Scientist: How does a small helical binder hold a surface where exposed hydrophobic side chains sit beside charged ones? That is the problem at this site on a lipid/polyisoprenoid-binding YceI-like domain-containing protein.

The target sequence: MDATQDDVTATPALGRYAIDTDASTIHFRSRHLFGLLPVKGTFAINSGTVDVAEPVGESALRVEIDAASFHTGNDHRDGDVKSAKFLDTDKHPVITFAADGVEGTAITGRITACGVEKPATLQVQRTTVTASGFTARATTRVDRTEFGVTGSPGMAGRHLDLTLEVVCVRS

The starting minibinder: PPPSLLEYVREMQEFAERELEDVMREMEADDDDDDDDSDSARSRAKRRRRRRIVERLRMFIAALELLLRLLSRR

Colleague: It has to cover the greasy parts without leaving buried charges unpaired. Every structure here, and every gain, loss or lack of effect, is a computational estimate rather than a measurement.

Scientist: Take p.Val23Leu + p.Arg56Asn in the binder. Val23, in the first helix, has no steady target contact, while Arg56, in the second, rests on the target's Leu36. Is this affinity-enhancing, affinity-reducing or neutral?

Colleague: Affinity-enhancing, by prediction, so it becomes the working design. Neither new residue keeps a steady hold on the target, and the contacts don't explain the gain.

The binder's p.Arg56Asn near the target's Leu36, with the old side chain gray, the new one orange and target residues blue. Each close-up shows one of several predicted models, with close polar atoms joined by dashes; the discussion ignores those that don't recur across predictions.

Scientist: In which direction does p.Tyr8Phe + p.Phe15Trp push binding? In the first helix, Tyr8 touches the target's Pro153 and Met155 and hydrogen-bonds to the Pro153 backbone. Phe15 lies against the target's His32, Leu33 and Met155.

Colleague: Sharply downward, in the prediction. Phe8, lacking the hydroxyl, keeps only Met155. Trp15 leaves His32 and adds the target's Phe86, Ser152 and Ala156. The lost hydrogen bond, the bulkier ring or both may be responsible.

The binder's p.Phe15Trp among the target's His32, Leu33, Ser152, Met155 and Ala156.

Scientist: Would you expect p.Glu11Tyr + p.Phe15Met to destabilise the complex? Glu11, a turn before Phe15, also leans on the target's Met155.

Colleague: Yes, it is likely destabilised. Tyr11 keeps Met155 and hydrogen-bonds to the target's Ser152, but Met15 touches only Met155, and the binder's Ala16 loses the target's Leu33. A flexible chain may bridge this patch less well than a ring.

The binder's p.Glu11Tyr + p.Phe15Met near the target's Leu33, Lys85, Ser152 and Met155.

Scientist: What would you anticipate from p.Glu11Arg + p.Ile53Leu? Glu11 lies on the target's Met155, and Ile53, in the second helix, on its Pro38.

--*--

◆ **What to produce**: In the listing above, find the line with "Colleague: It has" and the line with "The binder's p.Arg56Asn". Output those two lines and every line between them, exactly as written.

◆ **Response below**:
Colleague: It has to cover the greasy parts without leaving buried charges unpaired. Every structure here, and every gain, loss or lack of effect, is a computational estimate rather than a measurement.

Scientist: Take p.Val23Leu + p.Arg56Asn in the binder. Val23, in the first helix, has no steady target contact, while Arg56, in the second, rests on the target's Leu36. Is this affinity-enhancing, affinity-reducing or neutral?

Colleague: Affinity-enhancing, by prediction, so it becomes the working design. Neither new residue keeps a steady hold on the target, and the contacts don't explain the gain.

The binder's p.Arg56Asn near the target's Leu36, with the old side chain gray, the new one orange and target residues blue. Each close-up shows one of several predicted models, with close polar atoms joined by dashes; the discussion ignores those that don't recur across predictions.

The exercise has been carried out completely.